Я читал и критические исследовательские работы о творчестве Паустовского. Разумеется, не все, их слитком много. Очевидно, среди этих работ есть правильные, есть и неправильные, есть научные, есть и наукообразные, есть благожелательные и неблагожелательные, осуждения и дифирамбы, апологетика и скепсис. Сам я не критик и не литературовед, и эти странички никак не претендуют на роль критико-литературоведческого опуса — это понимает каждый читатель моих воспоминаний. Так что с моими мыслями можно не соглашаться, можно осуждать и самый характер изложения этих мыслей к чувств — автор не будет в претензии: он выступает только как читатель — читатель, взволнованный книгами писателя, да — пускай и так — его личный друг. Однако же корень и этой "дружбы" как раз в увлечении творчеством писателя, ну и его духовно богатой личностью. Так вот, мне кажется, что никому из критиков и литературоведов, даже в больших, мастерски написанных, с тонким анализом, исследованиях, не удалось так полно и так исчерпывающе, так глубоко и так тонко охарактеризовать творчество Паустовского, как это сделал он сам на трех-четырех страничках предисловия ("Несколько мыслей") к шеститомному собранию сочинений, изданному в пятьдесят шестом году. Перечитайте эти странички: в них блестящим критиком своего творчества выступает сам Паустовский, разумеется, как "любитель", а не критик-профессионал.

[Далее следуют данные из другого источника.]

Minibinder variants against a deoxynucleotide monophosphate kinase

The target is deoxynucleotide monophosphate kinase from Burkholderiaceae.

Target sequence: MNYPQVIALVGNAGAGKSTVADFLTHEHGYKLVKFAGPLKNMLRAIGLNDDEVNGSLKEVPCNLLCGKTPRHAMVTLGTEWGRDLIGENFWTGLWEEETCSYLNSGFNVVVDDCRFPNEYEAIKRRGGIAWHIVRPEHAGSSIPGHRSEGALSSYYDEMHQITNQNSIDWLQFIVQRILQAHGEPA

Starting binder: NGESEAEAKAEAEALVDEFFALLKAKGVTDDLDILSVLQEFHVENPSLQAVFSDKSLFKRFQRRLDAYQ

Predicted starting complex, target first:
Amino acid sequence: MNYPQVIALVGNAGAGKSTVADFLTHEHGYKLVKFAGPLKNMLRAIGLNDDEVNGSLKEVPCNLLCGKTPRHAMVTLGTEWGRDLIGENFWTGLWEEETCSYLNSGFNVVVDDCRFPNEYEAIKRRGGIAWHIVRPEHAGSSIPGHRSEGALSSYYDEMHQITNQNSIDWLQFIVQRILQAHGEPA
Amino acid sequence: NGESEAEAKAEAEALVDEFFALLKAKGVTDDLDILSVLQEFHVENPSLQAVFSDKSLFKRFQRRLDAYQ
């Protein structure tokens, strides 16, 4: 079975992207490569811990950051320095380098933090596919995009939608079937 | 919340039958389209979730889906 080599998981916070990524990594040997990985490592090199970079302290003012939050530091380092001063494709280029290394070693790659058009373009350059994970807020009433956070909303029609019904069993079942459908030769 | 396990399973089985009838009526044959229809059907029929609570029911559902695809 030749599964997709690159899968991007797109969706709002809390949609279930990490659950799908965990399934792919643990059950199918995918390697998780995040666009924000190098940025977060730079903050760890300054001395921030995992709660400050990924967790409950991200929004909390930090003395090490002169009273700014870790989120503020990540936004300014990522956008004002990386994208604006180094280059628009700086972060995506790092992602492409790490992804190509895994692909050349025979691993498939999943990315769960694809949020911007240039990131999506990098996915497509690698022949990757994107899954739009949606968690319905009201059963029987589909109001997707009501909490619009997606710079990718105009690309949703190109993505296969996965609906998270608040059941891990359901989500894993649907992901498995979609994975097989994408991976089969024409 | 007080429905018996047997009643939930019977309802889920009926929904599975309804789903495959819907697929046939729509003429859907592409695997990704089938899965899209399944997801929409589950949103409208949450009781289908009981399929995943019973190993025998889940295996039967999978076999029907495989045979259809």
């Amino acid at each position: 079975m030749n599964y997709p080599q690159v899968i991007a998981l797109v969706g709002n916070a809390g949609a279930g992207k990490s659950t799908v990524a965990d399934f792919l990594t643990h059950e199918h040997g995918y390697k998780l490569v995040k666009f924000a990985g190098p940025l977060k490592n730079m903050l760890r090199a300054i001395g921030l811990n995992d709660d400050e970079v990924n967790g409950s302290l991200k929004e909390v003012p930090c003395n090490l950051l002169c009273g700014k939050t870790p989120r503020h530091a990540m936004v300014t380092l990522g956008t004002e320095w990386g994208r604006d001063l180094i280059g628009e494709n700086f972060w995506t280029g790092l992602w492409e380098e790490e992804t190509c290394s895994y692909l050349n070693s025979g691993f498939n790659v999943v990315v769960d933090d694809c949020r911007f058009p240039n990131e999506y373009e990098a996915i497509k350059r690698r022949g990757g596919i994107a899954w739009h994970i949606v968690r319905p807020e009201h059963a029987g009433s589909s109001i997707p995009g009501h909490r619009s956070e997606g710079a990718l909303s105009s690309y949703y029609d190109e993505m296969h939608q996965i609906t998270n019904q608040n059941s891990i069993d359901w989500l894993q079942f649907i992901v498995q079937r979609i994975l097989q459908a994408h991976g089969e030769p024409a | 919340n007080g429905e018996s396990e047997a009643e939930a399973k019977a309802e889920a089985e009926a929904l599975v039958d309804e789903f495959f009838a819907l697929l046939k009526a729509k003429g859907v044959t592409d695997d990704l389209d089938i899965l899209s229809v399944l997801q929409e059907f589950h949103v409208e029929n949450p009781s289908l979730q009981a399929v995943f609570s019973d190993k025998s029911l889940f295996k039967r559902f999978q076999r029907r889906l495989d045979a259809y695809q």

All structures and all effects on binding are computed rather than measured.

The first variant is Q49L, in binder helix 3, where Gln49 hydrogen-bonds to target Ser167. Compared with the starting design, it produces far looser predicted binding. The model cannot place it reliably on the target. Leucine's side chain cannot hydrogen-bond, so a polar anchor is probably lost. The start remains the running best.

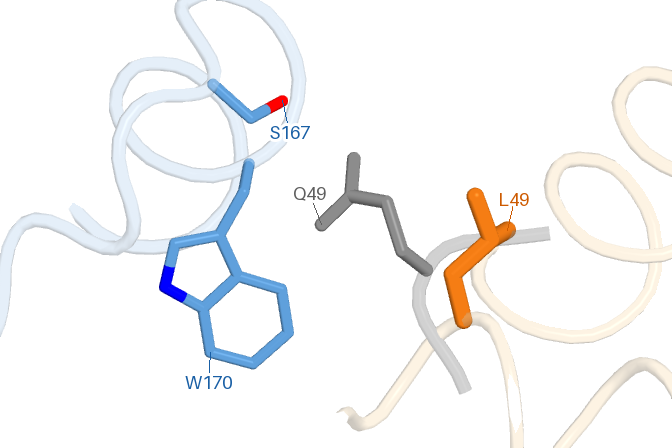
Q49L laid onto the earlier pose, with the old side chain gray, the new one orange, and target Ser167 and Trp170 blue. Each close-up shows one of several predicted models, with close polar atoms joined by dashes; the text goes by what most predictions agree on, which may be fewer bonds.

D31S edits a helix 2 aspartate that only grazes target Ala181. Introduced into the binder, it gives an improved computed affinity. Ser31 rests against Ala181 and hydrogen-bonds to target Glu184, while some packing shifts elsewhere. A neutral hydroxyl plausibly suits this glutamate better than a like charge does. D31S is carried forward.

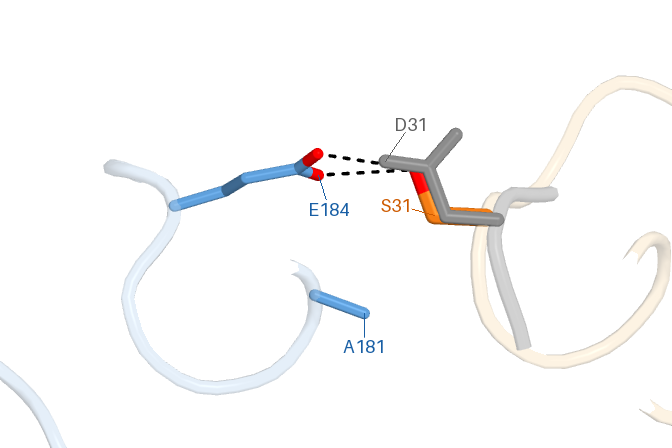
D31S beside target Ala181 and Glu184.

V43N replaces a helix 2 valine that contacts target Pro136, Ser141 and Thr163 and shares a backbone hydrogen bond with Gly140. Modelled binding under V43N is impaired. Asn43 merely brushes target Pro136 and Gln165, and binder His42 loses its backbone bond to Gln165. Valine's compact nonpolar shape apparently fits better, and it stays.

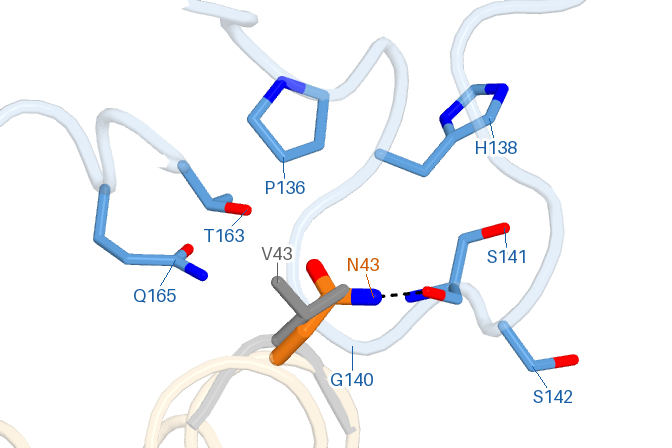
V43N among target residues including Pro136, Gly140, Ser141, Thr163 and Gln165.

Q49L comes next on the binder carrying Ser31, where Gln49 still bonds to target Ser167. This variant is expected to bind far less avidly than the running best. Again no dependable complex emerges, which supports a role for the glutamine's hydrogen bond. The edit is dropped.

Вообще, читать специальную критику нелегко, как, впрочем, нелегко и писать ее критику-неспециалисту. Говоря о "нелегкости" чтения критических опусов, я имею в виду не их научный уровень и мастерство — и научность и мастерство должны быть на высоком уровне. Я говорю о том, как нелегко после мира образов и образного мышления, в котором ты только что жил, читая произведения художественной литературы, погружаться в мир абстрактных оценок, теоретических обобщений и чуть ли не математически точных категорий, которыми оперирует искусство критики. Ты только что вошел в храм искусства с парадного хода, а теперь тебе предстоит выйти из него черным. Такова уж миссия критики и литературоведения — разложить все по полочкам, ко всему подобрать соответствующий точный термин, всему дать звучное определение и взвесить на аптекарских весах. Без этого, конечно, не обойтись, но иногда такой процесс — как рашпиль по оголенному нерву, и начинает казаться, что писал литератор не роман, не драму, не поэму, а доклад для чтения с трибуны в парадный день. И возле него стоит графин с водой, стакан и колокольчик для укрощения страстей. Очень обидно, когда подобная критика касается столь чуткой, трепетной, я бы даже сказал, пугливой лирики и романтики Паустовского. Именно таким критикам и литературоведам можно порекомендовать почаще оглядываться на писательскую самокритику Паустовского — в упомянутом предисловии, в книге "Золотая роза", а попутно и в других повествованиях, статьях или эссе. Не хочу навязывать это романисту и новеллисту Паустовскому, но, по-моему, он блестяще выступал и в жанре критики. И… большое счастье, что этим жанром он не занялся, а остался поэтом и романтиком в нашей большой прозе.